Tres libros recopilan fotos, documentos y anécdotas de los baños de las playas de Barcelona que a finales del siglo XIX competían con los mejores de Europa.
Colección 'Orígens' de editorial Albertí: 'Els banys de mar a Catalunya', de Mercè Tatjer, y 'L'increïble vestit minvant', de Ròmul Brotons. Precio de cada libro: 16 euros.
Con vistas a la llegada del verano, tres libros recién puestos en los escaparates coinciden en la misma temática: los baños de mar y los bañadores a través de la historia de las playas catalanas. L'increïble vestit minvant, de Ròmul Brotons, y Els banys de mar a Catalunya, de Mercè Tatjer, forman parte de la colección Orígens de editorial Albertí. Además Banys de mar (Quan la platja de Barcelona encara no era platja), de Paco Villar, es una obra publicada por el Ayuntamiento de Barcelona.
Información publicada en la página 41 de la sección de cv Gran Barcelona de la edición impresa del día 30 de mayo de 2012 VER ARCHIVO (.PDF)
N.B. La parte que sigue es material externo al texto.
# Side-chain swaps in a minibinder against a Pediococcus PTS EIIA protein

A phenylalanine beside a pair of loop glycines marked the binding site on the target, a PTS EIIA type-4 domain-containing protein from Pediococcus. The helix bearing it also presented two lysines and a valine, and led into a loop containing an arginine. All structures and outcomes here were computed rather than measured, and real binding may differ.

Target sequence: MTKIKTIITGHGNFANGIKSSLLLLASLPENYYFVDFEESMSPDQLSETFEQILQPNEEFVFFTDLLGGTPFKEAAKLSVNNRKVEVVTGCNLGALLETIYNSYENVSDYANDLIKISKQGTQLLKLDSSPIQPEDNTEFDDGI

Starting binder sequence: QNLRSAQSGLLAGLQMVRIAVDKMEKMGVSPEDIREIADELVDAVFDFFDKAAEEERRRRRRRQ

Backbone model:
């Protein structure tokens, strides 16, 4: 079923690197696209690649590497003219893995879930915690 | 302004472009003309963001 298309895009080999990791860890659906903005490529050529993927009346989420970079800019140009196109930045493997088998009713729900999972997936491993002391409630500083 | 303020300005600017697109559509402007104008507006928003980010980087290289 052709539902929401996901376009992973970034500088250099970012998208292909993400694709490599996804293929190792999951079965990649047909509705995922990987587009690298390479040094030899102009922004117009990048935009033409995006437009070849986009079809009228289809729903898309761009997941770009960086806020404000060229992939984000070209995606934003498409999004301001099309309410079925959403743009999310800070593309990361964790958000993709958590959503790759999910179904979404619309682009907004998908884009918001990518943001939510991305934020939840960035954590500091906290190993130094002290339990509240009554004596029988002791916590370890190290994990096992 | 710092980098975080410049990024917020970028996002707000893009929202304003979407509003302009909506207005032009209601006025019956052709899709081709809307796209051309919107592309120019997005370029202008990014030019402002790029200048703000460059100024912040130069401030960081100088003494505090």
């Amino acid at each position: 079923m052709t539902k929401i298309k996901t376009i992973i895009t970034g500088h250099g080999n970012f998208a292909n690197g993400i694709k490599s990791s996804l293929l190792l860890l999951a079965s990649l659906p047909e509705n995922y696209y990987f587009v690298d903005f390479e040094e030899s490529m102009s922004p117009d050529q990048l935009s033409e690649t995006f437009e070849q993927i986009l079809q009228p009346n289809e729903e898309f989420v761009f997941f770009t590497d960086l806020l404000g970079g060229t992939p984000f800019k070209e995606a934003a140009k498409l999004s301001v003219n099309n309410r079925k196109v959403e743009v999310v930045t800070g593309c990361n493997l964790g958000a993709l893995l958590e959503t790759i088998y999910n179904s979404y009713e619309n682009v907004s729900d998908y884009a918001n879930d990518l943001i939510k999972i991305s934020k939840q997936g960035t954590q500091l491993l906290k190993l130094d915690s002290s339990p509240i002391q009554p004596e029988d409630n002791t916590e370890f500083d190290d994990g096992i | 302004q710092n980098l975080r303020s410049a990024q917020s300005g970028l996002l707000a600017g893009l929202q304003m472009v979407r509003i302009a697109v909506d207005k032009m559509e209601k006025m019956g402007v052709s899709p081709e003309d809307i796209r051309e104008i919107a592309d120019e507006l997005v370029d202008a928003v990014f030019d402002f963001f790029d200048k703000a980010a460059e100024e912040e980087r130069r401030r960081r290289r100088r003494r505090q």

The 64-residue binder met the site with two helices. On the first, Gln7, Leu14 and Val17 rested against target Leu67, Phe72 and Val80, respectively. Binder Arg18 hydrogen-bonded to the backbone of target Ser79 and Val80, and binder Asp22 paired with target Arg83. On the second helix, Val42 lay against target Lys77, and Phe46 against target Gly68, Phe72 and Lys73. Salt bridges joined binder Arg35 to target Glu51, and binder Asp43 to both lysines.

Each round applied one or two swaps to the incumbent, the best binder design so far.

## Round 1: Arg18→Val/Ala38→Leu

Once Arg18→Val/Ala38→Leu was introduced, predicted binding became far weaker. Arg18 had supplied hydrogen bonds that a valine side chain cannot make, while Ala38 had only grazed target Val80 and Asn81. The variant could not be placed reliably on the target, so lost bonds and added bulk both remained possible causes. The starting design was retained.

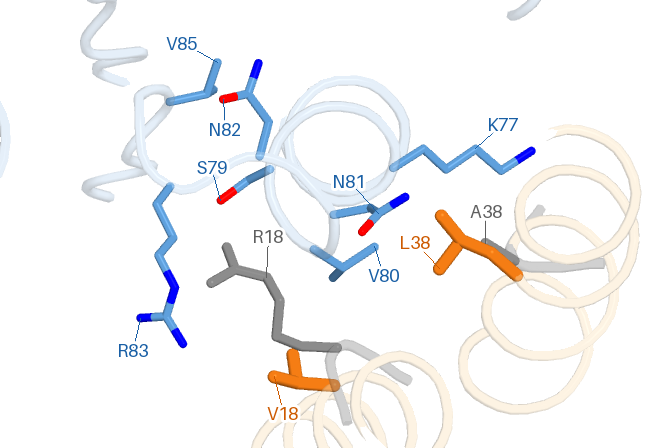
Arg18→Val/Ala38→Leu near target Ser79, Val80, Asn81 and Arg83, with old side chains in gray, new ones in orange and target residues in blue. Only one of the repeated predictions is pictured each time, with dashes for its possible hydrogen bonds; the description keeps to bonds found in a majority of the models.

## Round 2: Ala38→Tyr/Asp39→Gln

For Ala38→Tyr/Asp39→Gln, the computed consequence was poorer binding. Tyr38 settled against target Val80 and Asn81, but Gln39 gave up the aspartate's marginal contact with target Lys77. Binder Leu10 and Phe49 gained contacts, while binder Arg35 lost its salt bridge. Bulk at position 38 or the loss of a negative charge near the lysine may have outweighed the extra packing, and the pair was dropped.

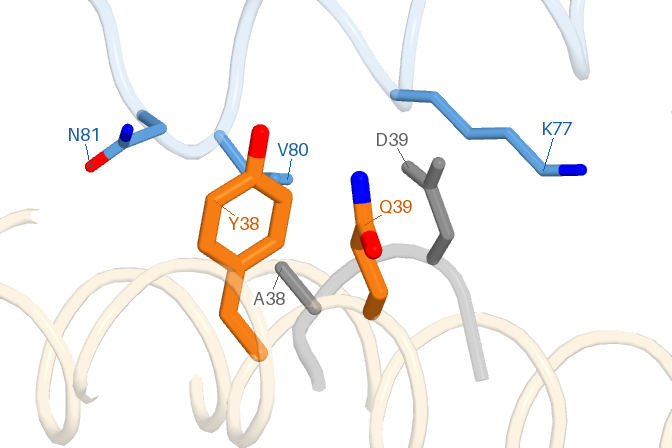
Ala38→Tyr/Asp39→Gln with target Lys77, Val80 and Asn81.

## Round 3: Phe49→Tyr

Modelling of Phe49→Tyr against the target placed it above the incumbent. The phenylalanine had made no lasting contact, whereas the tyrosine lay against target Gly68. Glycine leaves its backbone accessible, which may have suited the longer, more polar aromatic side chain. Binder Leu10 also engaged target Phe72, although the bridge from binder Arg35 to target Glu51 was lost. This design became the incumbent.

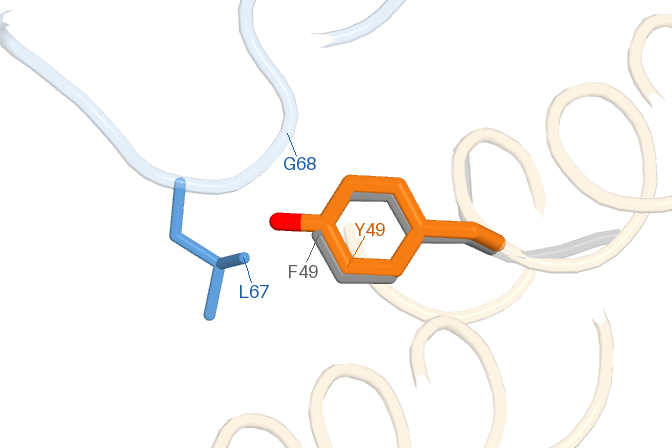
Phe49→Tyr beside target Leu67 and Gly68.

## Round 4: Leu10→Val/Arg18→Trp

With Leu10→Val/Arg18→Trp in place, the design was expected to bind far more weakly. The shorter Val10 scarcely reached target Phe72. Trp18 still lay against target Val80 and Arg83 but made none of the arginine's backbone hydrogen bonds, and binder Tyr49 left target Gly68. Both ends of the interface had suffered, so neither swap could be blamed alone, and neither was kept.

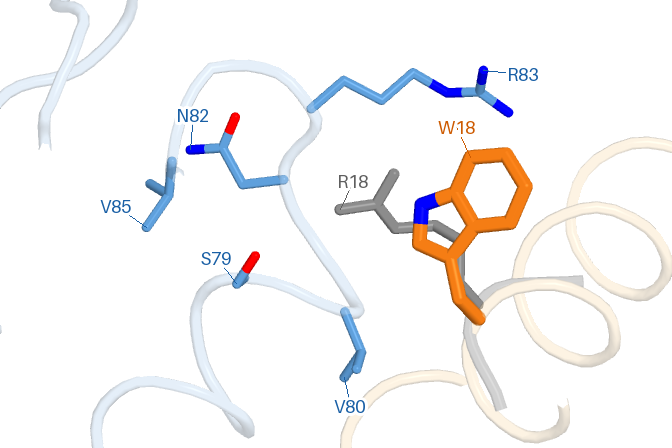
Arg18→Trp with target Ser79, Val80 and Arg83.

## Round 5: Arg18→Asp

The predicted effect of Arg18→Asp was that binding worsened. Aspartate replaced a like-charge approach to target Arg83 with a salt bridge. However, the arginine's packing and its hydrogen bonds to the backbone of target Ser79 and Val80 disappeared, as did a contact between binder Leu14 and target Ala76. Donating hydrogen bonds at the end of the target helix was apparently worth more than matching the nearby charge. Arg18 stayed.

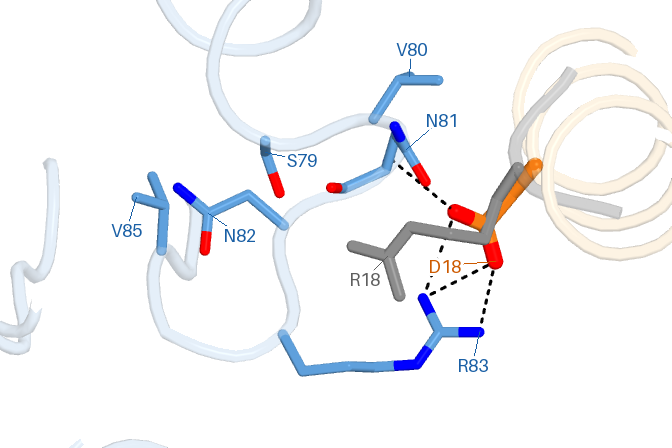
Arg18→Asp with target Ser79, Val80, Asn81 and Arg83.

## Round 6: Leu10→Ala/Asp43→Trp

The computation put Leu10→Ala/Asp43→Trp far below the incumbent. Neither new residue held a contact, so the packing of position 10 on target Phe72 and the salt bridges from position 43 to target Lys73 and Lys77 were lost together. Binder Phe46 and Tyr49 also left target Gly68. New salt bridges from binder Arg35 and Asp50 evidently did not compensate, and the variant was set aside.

La capital catalana abrió en 1992 totalmente sus ventanas al mar a raíz de la transformación urbana suscitada por los Juegos Olímpicos. Las primeras incursiones a las playas datan de 1870 cuando los médicos comenzaron a recomendar los baños de mar como terapia y la práctica de la natación como excelente actividad deportiva. Ello provocó el inicio del veraneo en la costa y la moda de los balnearios de aguas saladas, según cuenta el libro de Tatjer. Así, en 1872 se inauguraron Els Banys Orientals en la Barceloneta con instalaciones de hidroterapia, que a partir de 1892 ya dispusieron de iluminación eléctrica.
Eran tiempos en los que los hombres no podían ver cómo se bañaban las mujeres, que tenían prohibido enseñar la piel del cuerpo. Las turistas paseando con biquini aún estaban a años luz a principios del siglo XX, cuando nacieron los populares baños de Sant Sebastià y de Sant Miquel, las casitas desmontables de Montgat y los primeros clubs de natación de la Barceloneta.
En 1923 las ordenanzas municipales permitieron bañarse juntos a hombres y mujeres. Los trajes de baño también fueron perdiendo pudor y tela. Y, según Brotons, en 1930 se convocó un concurso en la playa de Sant Sebastià para coronar a la reina del baño de Barcelona. A partir de 1939, el franquismo se encargó de que los baños en la playa volvieron a ser territorio puritano.